After the death of Kamehameha, Queen Ka'ahumanu came to power under Liholiho. As a Protestant, she banned some practice of the old Hawaiian religion (like the hula) in the islands, but were reestablish by her successors. A later ban on Catholicism would lead to repercussions with France when French Catholic missionaries were deported.

==Origins==
==="Missionary party"===
The families of several missionaries became wealthy and their descendants were able to launch businesses and establish plantations in the islands. According to "The Friend" (Honolulu publication) from the turn of the twentieth century, there were 91 sons and 73 daughters of missionaries with 101 grandsons and 73 granddaughters living in Hawaii. This was an estimated 1/20 of the white population of Hawaii at the time (a figure that excluded the Portuguese population). It was common to refer to the entire white population as "the missionary party" and it was a common belief that they ruled the islands having leading positions in society. The missionary publication The Missionary Review of the World (1900) states; "They form the best element of the population of Hawaii". The missionary party was heavily involved in land and labor issues but were not able to gain control over government foreign affairs. Most of them were U.S. citizens that were already in constant communications with the US as well as continuous trading. They controlled all aspects of media, business and politics in Hawaii. After teaming up with the U.S. Republican Party and the U.S. Navy there was little left to exploit. A propaganda campaign followed to convince Hawaiians that the U.S. was the legitimate ruler and that they were, in fact, Americans, according to Dallas Carter.
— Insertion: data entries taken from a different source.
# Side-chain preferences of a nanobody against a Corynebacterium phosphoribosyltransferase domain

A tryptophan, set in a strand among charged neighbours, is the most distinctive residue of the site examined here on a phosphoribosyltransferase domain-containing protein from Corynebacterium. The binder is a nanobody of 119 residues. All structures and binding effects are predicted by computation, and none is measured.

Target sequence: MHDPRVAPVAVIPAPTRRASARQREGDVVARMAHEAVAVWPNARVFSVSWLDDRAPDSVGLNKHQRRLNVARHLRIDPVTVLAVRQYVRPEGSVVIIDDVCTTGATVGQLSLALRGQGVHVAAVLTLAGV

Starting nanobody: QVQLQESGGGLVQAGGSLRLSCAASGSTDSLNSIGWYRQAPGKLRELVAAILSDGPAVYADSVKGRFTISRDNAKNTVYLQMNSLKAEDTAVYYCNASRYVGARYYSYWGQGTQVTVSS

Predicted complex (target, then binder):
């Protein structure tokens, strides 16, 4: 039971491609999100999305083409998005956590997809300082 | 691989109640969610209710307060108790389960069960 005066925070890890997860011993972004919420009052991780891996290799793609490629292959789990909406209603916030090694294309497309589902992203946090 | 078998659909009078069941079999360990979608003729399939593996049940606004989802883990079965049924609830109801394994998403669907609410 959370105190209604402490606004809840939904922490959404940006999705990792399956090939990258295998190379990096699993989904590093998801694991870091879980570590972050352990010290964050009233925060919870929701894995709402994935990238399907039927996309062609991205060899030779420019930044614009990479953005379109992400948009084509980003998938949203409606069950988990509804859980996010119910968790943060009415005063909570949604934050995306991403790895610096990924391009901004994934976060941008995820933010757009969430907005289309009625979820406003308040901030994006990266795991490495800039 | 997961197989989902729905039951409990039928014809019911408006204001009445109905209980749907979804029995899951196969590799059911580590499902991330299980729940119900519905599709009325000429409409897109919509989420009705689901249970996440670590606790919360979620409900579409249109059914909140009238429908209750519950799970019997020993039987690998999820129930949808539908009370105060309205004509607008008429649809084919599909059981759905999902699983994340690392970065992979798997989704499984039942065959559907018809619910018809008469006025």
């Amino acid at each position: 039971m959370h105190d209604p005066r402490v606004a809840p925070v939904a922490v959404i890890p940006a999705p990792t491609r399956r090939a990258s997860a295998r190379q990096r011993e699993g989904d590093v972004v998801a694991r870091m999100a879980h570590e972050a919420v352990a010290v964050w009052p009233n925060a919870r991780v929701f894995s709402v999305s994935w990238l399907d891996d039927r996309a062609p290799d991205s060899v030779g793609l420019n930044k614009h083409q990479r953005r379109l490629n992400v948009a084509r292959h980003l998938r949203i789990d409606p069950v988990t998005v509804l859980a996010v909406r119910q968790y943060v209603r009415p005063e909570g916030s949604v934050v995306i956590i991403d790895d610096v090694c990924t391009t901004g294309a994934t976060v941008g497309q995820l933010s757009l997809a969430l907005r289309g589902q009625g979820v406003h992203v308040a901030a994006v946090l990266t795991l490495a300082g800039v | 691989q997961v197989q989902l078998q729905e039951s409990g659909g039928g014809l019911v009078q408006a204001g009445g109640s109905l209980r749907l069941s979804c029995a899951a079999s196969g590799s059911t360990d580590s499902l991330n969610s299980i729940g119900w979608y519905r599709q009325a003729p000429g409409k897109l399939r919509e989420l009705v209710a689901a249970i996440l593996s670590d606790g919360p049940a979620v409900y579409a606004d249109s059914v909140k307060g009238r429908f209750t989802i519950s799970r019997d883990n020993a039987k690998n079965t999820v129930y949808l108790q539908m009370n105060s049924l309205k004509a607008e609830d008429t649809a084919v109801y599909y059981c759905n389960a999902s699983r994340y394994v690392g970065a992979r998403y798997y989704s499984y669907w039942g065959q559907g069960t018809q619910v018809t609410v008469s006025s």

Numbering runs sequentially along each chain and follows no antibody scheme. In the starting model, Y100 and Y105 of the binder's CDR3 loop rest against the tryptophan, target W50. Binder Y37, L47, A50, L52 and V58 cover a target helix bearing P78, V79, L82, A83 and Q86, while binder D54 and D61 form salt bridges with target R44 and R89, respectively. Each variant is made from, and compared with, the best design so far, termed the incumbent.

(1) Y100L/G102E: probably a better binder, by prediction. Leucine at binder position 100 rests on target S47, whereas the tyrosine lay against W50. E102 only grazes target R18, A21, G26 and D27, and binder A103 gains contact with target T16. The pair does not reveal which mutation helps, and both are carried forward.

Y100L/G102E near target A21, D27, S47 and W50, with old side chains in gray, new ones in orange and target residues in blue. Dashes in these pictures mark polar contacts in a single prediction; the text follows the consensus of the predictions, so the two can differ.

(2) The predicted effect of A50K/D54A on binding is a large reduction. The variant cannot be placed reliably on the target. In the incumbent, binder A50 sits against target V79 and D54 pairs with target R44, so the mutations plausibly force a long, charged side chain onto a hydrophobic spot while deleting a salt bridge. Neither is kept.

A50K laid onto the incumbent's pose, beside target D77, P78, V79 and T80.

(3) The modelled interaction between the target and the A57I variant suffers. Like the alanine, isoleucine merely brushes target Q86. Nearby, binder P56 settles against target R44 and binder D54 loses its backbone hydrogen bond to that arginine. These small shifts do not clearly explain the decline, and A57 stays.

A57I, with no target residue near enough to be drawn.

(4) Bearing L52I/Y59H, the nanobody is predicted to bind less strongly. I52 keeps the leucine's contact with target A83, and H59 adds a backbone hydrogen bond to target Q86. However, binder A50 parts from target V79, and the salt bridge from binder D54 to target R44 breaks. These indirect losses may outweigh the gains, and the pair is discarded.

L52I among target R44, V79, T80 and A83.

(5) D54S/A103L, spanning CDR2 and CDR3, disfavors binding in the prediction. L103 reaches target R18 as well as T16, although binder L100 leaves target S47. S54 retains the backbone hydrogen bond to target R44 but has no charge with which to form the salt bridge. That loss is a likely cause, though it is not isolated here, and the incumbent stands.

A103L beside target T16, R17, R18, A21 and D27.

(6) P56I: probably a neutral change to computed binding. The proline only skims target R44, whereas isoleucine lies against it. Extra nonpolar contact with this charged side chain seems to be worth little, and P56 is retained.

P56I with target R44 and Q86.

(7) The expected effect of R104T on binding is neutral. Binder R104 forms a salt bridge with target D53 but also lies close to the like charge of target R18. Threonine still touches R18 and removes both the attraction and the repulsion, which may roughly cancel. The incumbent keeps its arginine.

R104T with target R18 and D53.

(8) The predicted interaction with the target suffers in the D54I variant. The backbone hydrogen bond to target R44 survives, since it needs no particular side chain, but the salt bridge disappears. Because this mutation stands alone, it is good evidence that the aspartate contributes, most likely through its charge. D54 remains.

===Land, labor, sugar and suffrage===
Descendants of missionaries began to prosper. "The missionaries came to do good and stayed to do well" is an old adage used in Hawaii. Amos Cooke is one of many missionaries that did well under Kamehameha III. Cooke came to Hawaii from Danbury, Connecticut in 1837 and ran the Royal School to educate the future rulers of the islands. In 1843 Cooke took a position as an unofficial advisor to the king's special board, against the rules of the Board of Missionaries that prevented members from serving in political positions. The first thing he did was to attain title to valuable Hawaiian land. In his book "Overthrow", author and journalist Stephen Kinzer states; "Buying it was complicated since Native Hawaiians had little notion of private property or cash exchange. They had great difficulty understanding how a transaction - or anything else for that matter - could deprive them of land". Cooke was able to help convince Kamehameha III to institute extraordinary land reform, opening up the purchase of as much land as one could buy.
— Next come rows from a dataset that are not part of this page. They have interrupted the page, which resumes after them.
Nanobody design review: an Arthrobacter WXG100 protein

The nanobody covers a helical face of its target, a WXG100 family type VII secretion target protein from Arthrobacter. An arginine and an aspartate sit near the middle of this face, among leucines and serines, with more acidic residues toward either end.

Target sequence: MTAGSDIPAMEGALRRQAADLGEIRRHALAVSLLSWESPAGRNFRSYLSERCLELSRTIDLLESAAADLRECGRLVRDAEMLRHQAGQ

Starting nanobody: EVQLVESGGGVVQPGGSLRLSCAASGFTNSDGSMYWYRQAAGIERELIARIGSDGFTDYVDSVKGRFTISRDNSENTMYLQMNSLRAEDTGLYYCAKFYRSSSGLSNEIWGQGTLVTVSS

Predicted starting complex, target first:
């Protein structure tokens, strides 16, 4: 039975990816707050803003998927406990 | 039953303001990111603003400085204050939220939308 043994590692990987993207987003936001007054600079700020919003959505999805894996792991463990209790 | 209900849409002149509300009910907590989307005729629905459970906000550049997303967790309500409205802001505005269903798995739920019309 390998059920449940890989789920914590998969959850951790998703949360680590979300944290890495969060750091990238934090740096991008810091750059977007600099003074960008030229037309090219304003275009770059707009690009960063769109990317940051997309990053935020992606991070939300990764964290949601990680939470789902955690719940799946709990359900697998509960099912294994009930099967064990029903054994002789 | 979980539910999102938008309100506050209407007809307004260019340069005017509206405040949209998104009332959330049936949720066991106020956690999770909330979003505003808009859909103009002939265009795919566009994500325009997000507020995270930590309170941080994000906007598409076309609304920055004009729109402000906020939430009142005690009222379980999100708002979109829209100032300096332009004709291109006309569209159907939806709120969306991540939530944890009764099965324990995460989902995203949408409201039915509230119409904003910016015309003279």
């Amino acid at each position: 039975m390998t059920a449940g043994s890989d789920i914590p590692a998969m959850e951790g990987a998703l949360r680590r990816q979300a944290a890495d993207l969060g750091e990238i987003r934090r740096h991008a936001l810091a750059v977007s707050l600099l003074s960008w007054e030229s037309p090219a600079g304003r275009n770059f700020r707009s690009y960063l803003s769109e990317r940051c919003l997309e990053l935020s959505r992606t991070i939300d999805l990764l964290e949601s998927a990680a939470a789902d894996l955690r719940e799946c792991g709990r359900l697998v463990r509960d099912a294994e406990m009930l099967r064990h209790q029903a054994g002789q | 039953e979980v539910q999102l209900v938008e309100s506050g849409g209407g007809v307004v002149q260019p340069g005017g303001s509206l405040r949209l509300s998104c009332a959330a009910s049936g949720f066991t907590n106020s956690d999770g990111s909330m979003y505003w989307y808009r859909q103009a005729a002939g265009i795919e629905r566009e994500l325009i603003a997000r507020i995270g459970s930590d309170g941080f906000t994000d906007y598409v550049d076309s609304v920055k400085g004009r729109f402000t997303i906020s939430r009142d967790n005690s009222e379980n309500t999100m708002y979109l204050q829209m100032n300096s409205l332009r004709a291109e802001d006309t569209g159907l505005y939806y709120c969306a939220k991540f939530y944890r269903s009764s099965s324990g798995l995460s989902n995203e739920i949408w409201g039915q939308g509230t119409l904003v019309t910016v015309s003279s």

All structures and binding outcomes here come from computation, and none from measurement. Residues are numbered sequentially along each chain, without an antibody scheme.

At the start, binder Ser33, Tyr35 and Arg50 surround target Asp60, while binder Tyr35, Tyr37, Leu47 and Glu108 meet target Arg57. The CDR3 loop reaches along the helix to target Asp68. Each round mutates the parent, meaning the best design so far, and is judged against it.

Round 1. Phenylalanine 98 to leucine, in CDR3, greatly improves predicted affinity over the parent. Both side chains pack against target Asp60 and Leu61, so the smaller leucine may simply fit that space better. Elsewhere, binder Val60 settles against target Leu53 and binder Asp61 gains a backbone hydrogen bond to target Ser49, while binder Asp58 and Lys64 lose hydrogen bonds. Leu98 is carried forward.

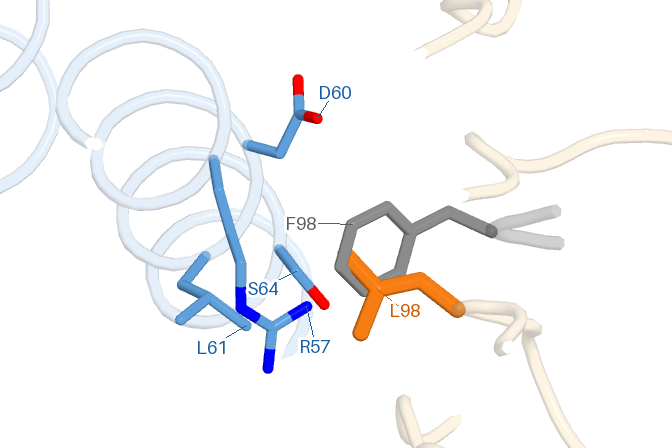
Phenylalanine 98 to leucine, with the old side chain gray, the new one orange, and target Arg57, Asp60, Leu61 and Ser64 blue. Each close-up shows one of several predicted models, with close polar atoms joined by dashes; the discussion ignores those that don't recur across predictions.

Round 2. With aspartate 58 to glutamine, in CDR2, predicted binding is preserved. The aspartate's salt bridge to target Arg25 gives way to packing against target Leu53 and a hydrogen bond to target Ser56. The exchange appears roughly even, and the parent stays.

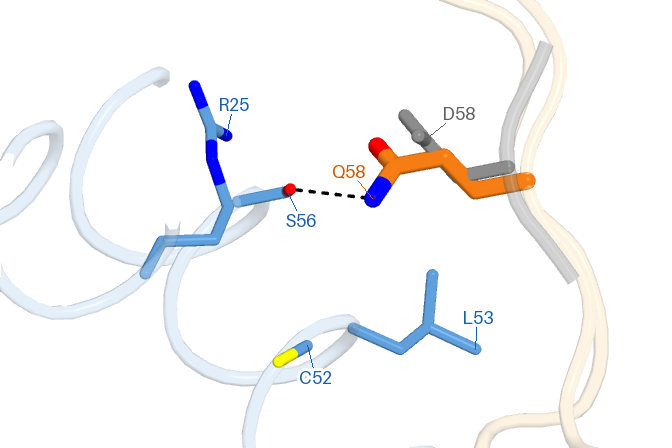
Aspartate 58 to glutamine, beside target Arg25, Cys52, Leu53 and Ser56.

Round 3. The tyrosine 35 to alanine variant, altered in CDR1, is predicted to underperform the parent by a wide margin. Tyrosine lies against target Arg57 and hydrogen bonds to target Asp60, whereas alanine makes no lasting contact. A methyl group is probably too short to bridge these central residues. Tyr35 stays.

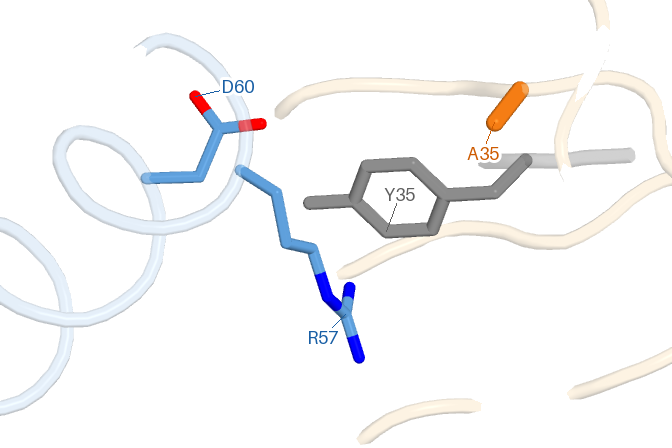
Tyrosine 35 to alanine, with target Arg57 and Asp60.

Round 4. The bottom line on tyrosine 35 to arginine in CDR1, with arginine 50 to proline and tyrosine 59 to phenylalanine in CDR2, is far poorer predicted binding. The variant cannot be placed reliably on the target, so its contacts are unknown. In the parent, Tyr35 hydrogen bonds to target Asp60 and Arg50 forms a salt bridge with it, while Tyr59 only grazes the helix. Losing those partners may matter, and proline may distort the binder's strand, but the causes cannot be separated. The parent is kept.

In 1875, the Reciprocity Treaty with the U.S. was forced through and removed all tariffs from cane sugar from Hawaii and contained a provision allowing the U.S. exclusive rights to maintain military bases in the islands. Protests by Native Hawaiians erupted immediately, taking eight days and 220 armed soldiers to put down. The protest were violent and the monarch had to request American assistance. 150 marines were landed to protect the government. The exportation of sugar flowed for decades creating immense wealth that also came with both economic and political power. Nearly all government positions became almost exclusively white.
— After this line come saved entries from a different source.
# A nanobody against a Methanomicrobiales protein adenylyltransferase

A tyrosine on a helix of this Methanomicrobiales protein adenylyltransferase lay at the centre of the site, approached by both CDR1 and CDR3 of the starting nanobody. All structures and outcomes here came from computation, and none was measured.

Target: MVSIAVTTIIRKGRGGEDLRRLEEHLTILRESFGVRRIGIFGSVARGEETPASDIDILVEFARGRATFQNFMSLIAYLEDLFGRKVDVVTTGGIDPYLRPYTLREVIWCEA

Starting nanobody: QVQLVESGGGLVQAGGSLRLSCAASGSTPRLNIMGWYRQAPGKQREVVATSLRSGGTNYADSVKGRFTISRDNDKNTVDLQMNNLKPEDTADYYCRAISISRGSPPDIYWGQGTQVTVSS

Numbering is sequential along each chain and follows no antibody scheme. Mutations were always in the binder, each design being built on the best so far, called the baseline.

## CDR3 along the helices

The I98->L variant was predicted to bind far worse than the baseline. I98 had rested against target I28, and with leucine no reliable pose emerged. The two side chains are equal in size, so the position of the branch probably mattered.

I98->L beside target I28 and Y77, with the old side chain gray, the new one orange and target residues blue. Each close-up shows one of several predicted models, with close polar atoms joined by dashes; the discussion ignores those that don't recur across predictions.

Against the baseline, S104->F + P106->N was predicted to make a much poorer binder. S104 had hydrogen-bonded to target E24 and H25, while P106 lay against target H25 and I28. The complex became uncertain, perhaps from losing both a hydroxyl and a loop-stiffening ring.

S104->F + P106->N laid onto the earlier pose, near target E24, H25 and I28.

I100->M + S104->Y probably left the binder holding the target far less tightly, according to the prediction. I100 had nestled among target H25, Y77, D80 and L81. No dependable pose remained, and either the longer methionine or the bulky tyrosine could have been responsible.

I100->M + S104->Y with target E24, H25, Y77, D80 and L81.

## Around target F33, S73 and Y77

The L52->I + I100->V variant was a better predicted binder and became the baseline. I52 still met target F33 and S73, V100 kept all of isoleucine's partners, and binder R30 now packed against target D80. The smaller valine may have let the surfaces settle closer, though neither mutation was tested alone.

Along with another missionary named Samuel Northrup Castle, Cooke would form the Castle & Cooke company which would become the world's largest sugar producer and one of the "Big Five" that controlled politics in Hawaii for almost a hundred years. They were also the largest landowners in Hawaii. But with plantations came a need for labor. To the white plantation owners, Hawaiians made for poor labor so contract laborers were brought in from China and Japan. This created a demographics challenge to the white missionary leaders. They were outnumbered by the Hawaiian, Japanese and Chinese populations. Tight restrictions on democracy in Hawaii had to be instituted by Americans in order to maintain minority control. Suffrage for even just men would bring to power a non-white government.